● **AIM OF THE EXERCISE**
Pull each line with the string "residues" from the entries.

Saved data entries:
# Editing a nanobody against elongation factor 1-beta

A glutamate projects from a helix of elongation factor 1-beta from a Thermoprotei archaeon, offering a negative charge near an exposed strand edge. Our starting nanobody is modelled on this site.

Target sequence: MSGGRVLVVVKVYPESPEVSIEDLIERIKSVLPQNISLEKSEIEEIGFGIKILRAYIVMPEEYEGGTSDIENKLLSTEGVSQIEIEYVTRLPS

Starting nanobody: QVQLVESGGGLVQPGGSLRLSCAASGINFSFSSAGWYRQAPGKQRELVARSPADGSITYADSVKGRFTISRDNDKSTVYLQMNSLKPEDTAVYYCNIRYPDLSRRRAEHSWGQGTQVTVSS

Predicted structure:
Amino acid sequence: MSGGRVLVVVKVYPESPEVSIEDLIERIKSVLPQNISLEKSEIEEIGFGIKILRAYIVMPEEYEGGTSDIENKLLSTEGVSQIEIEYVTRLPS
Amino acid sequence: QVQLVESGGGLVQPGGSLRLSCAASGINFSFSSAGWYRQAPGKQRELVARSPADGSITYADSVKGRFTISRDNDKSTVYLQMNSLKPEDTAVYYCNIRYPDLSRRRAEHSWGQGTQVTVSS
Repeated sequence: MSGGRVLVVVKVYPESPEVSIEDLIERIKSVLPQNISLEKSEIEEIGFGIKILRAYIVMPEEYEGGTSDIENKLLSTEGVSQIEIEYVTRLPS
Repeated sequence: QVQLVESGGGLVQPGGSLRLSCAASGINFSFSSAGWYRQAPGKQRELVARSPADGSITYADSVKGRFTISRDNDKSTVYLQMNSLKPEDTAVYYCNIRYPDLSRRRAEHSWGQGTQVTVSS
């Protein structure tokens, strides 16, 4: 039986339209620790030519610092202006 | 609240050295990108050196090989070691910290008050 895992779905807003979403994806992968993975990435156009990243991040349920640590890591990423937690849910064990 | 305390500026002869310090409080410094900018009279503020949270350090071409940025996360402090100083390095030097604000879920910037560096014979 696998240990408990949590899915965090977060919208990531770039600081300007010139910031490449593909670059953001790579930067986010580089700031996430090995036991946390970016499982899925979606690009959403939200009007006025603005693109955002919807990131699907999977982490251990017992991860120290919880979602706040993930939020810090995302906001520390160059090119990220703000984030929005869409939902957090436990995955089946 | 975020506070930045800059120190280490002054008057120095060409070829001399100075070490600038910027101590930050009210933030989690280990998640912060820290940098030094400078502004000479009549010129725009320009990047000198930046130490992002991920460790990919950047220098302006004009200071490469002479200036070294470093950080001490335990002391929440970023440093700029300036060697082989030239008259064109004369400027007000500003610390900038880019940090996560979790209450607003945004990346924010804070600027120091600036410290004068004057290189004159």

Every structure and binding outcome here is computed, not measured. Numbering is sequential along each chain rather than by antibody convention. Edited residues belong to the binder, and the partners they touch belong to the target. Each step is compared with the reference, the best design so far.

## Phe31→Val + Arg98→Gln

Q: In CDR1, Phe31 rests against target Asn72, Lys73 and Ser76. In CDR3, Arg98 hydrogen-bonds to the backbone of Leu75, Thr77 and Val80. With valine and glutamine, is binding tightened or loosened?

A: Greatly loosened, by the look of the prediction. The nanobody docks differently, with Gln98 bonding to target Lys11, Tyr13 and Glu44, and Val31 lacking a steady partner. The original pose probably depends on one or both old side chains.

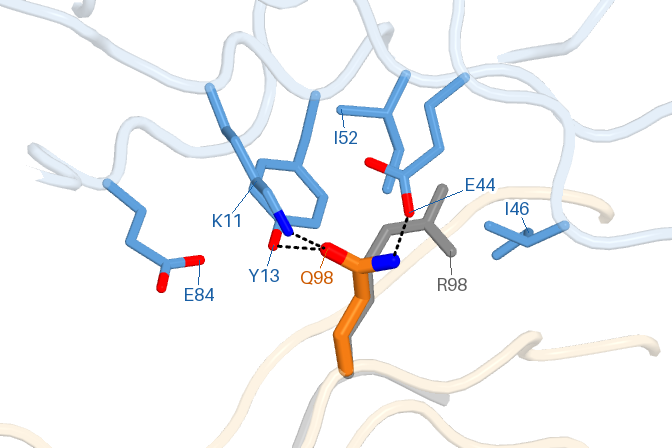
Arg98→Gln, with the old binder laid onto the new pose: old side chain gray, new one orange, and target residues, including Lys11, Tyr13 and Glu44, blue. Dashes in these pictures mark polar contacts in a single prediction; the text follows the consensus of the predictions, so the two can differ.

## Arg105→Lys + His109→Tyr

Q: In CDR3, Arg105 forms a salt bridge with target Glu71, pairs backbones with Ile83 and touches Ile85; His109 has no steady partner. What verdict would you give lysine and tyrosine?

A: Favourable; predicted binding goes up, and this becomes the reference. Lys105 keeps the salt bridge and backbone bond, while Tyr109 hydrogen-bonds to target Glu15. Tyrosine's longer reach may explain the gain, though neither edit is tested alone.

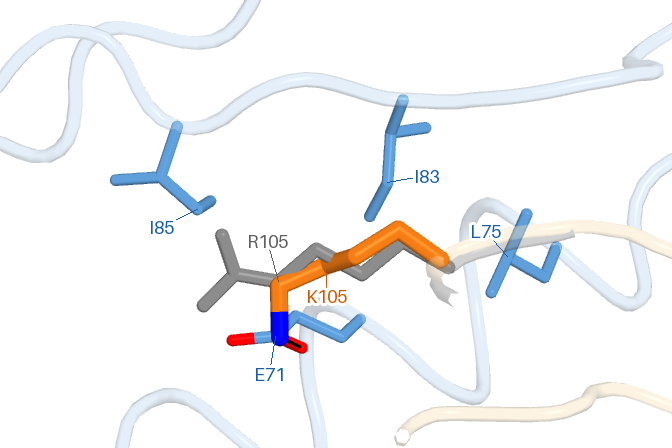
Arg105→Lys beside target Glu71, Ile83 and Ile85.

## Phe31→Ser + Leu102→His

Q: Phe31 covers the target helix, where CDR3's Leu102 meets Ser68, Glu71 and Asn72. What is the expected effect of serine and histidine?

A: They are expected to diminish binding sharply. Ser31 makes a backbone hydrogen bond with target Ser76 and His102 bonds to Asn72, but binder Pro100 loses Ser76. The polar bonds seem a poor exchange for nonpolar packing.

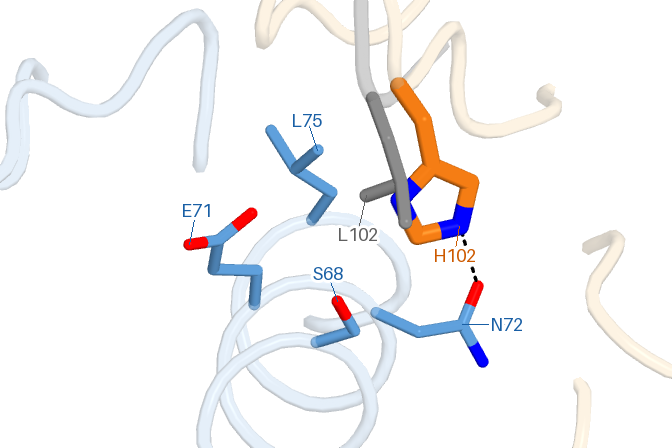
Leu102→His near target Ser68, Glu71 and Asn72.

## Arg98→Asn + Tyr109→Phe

● **TASK RESPONSE**
Every structure and binding outcome here is computed, not measured. Numbering is sequential along each chain rather than by antibody convention. Edited residues belong to the binder, and the partners they touch belong to the target. Each step is compared with the reference, the best design so far.
Arg98→Gln, with the old binder laid onto the new pose: old side chain gray, new one orange, and target residues, including Lys11, Tyr13 and Glu44, blue. Dashes in these pictures mark polar contacts in a single prediction; the text follows the consensus of the predictions, so the two can differ.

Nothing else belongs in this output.